FIG. 1 is a sectional view of a hermetic rotary compressor showing an embodiment of the present invention, and FIGS. 2 and 3 are the n/line and m −
4 is a cross-sectional view of the main parts of the high-pressure pulp equipment showing the valve open state, Fig. 5 is a perspective view of the main parts of the cylinder plate, and Fig. 6 is a cross-section of a conventional hermetic rotary compressor. It is a diagram. 61... Airtight container, 52... Electric element, 63... Compression element, 54... Crankshaft, 65.56... Side Plate, 57.
... Cylinder plate, 58 ... Rotor, 59 ... Vane, 6o ... Compression chamber,
61...Low pressure chamber, 62...High pressure chamber, 6
6...Suction valve, 70...Discharge valve, 72
...High pressure side inlet port, 73...Discharge pipe, 74...High pressure side outlet port, 76...
...Low pressure side port, 77...High pressure pulp, 76
a... One end of the low pressure side port (opening), 79...

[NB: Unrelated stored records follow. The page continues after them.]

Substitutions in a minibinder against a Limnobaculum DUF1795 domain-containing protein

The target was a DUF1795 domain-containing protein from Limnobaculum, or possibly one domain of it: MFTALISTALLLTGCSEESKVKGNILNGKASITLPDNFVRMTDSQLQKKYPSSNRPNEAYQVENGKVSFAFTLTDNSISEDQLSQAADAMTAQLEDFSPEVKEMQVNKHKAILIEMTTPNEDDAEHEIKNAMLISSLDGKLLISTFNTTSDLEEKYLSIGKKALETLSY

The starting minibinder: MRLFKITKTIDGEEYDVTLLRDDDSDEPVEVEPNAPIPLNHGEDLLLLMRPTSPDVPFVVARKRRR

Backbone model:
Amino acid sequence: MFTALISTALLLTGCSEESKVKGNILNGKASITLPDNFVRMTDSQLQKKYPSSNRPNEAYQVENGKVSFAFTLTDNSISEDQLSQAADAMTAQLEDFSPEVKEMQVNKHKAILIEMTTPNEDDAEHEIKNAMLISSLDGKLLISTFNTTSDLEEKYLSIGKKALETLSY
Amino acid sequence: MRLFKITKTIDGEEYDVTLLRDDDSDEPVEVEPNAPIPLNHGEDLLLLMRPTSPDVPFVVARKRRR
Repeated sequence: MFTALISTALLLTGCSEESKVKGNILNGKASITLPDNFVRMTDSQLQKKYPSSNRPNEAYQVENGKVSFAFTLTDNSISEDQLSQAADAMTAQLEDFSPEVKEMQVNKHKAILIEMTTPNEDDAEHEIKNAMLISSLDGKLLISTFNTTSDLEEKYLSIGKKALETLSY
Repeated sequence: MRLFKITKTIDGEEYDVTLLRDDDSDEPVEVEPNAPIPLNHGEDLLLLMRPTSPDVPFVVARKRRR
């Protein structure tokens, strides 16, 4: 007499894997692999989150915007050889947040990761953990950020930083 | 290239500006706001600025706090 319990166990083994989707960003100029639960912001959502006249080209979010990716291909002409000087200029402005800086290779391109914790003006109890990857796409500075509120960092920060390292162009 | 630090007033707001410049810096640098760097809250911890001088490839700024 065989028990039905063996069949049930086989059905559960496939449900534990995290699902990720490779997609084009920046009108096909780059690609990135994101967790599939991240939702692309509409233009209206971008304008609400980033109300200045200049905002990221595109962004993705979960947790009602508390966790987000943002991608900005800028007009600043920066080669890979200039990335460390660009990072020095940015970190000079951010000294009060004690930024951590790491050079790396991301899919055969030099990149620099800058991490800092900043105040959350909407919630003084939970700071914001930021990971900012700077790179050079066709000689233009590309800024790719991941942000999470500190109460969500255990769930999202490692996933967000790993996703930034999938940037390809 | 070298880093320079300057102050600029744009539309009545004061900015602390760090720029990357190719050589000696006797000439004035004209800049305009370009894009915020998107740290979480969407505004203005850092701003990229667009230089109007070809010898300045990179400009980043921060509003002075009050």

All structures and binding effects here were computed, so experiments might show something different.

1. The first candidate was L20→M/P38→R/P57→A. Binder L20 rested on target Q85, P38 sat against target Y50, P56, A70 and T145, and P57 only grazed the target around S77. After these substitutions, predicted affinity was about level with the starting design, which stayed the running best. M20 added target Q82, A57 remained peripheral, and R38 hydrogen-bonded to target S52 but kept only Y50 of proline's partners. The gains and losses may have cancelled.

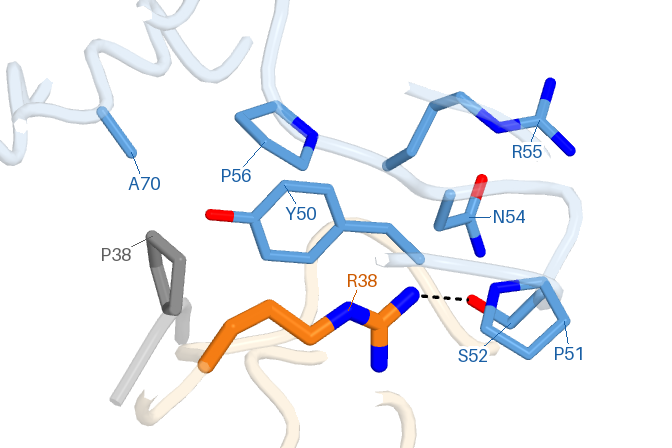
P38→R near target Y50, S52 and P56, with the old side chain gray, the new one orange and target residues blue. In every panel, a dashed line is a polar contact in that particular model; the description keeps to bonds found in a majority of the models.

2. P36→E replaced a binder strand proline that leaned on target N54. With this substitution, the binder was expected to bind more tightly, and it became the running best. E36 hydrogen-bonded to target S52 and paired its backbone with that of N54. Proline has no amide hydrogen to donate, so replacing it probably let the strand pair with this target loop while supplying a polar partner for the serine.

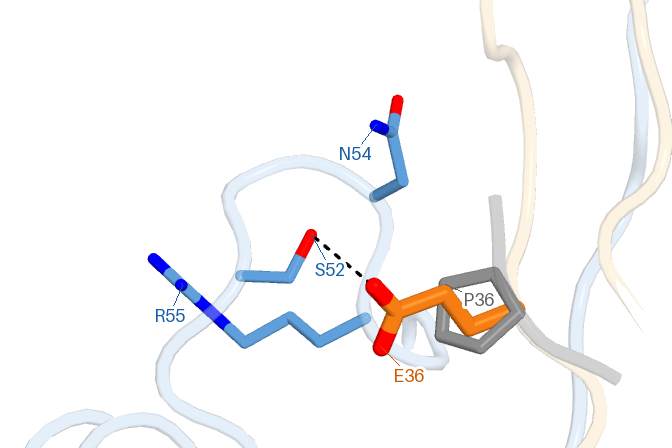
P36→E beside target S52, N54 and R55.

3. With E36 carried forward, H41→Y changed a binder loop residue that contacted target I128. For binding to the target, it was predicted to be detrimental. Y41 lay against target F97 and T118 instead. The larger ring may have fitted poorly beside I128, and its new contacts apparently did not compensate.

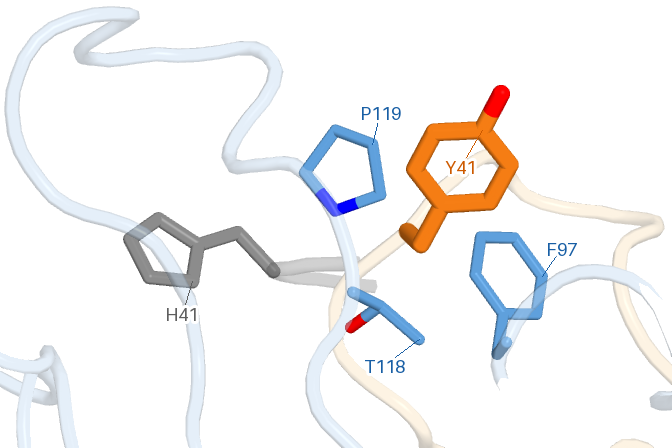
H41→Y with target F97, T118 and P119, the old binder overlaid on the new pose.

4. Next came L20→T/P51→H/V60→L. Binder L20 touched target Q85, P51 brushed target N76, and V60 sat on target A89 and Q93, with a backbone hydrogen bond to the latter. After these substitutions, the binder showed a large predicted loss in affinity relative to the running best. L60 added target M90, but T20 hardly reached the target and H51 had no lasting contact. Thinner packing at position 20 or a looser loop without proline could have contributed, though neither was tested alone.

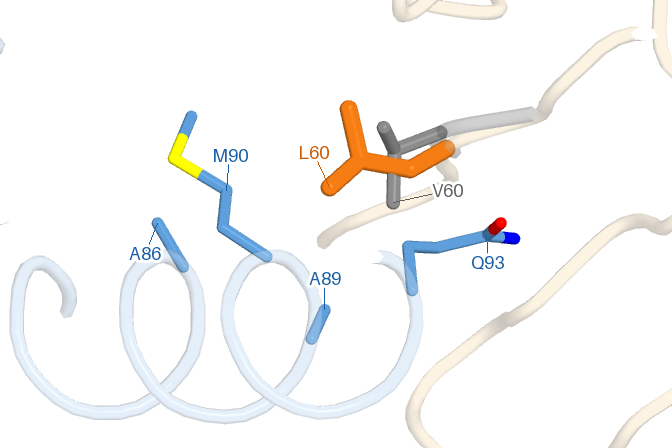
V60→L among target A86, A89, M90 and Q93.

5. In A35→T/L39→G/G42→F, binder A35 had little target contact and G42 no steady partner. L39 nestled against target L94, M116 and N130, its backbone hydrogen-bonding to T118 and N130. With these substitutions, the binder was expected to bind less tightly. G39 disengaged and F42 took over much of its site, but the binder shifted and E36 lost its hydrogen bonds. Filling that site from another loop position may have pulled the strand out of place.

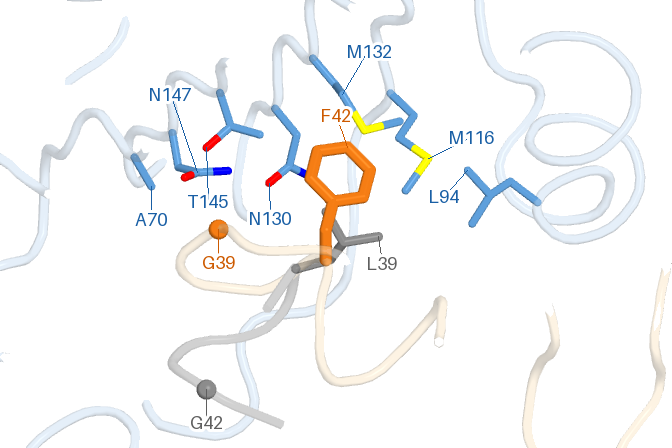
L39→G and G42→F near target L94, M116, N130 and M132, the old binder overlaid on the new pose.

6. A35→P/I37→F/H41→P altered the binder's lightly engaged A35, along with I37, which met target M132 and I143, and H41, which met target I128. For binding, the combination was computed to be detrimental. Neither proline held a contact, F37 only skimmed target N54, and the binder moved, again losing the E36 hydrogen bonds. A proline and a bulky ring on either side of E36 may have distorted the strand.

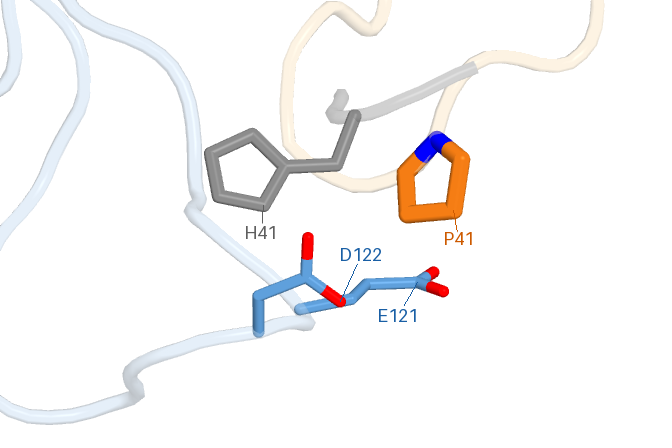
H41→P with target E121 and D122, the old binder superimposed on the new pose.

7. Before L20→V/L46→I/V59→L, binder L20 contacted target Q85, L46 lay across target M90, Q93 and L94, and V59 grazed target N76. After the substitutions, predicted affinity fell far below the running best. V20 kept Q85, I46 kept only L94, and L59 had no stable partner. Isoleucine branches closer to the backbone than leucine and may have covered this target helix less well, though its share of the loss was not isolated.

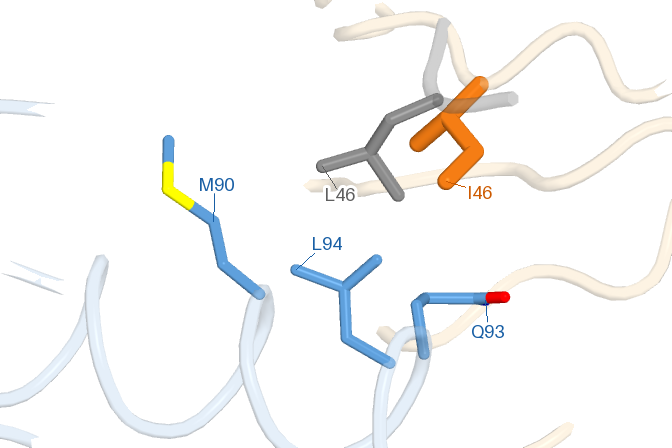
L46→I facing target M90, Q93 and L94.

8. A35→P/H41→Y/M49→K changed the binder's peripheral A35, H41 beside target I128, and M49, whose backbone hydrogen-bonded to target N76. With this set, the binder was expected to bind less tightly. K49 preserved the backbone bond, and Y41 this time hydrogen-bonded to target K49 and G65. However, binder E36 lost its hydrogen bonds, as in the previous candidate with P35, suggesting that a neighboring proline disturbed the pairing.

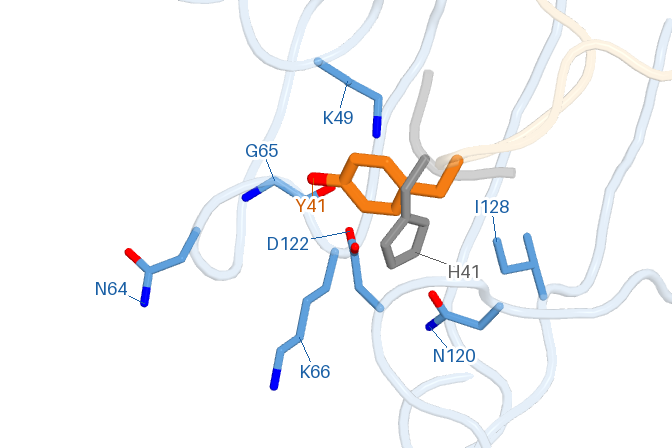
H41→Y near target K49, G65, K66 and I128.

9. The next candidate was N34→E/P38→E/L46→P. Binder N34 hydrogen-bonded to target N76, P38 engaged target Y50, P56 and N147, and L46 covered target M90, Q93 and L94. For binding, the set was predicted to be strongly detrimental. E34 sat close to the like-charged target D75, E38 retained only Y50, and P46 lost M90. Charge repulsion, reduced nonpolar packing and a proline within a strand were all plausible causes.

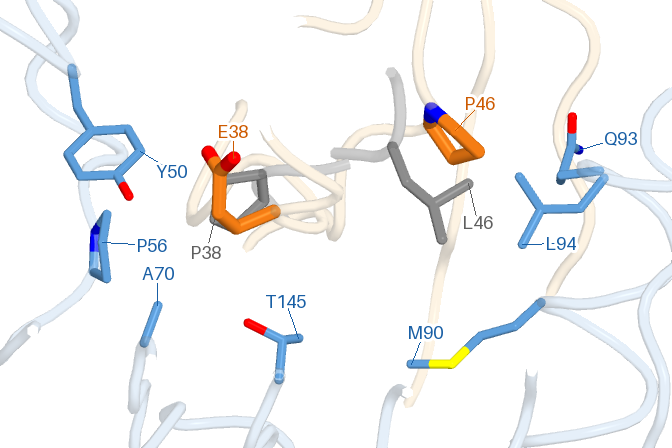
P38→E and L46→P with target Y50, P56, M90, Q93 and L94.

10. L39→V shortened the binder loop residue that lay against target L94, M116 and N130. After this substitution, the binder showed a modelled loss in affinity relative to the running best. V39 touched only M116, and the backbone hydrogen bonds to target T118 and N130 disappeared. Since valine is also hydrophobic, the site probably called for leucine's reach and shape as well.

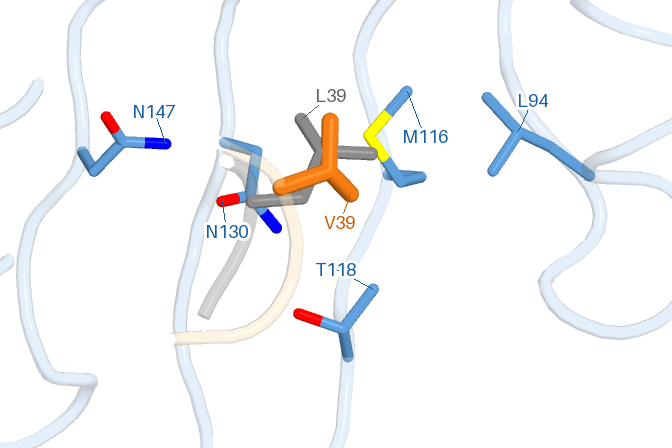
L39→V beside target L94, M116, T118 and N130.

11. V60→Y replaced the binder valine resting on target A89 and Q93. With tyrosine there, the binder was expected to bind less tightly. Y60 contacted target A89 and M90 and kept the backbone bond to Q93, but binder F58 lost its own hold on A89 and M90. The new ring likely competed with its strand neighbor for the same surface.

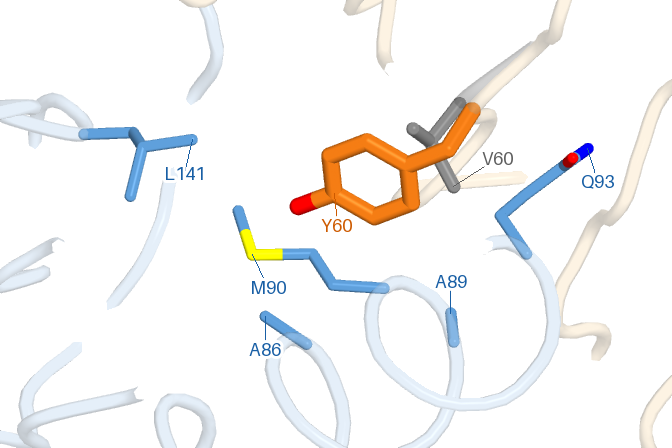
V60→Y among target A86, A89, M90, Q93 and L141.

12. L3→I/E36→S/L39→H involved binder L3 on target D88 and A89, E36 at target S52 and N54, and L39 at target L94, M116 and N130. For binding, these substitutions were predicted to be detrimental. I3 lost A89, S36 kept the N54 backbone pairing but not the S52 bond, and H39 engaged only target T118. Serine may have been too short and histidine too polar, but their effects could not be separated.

...Pressure path. Name of agent: Patent attorney Toshio Nakao and one other name
5rXJ

Claims (1)

[Claims] The compressor includes a closed container, a compression element and an electric element housed in the closed container, and the compression element includes a side plate having a bearing portion that pivotally supports a crankshaft, and a cylinder plate that rotatably houses a rotor. , a compression chamber is formed by superimposing the side plate and the cylinder plate, a vane that partitions the compression chamber into a low pressure chamber and a high pressure chamber, and a vane that communicates with the low pressure chamber and the high pressure chamber, and is adjacent to the vane. a suction valve and a discharge valve disposed as check valves, and adjacently provided with a high-pressure side inlet port that constantly communicates with the closed container and a high-pressure side outlet port that constantly communicates with the discharge pipe, The cylinder plate includes a low pressure side port, one end of which communicates with a low pressure section between the suction valve and the low pressure chamber in the cylinder through a pressure guide path formed in the cylinder plate, and the high pressure side inlet port and the high pressure side an outlet port is disposed in correspondence with the other end of the low pressure side port, and the high pressure side inlet port and the high pressure side outlet port are simultaneously closed on one side;
A closed rotary compressor comprising a disc-shaped high-pressure valve that can close the other end of the low-pressure side port on the other side.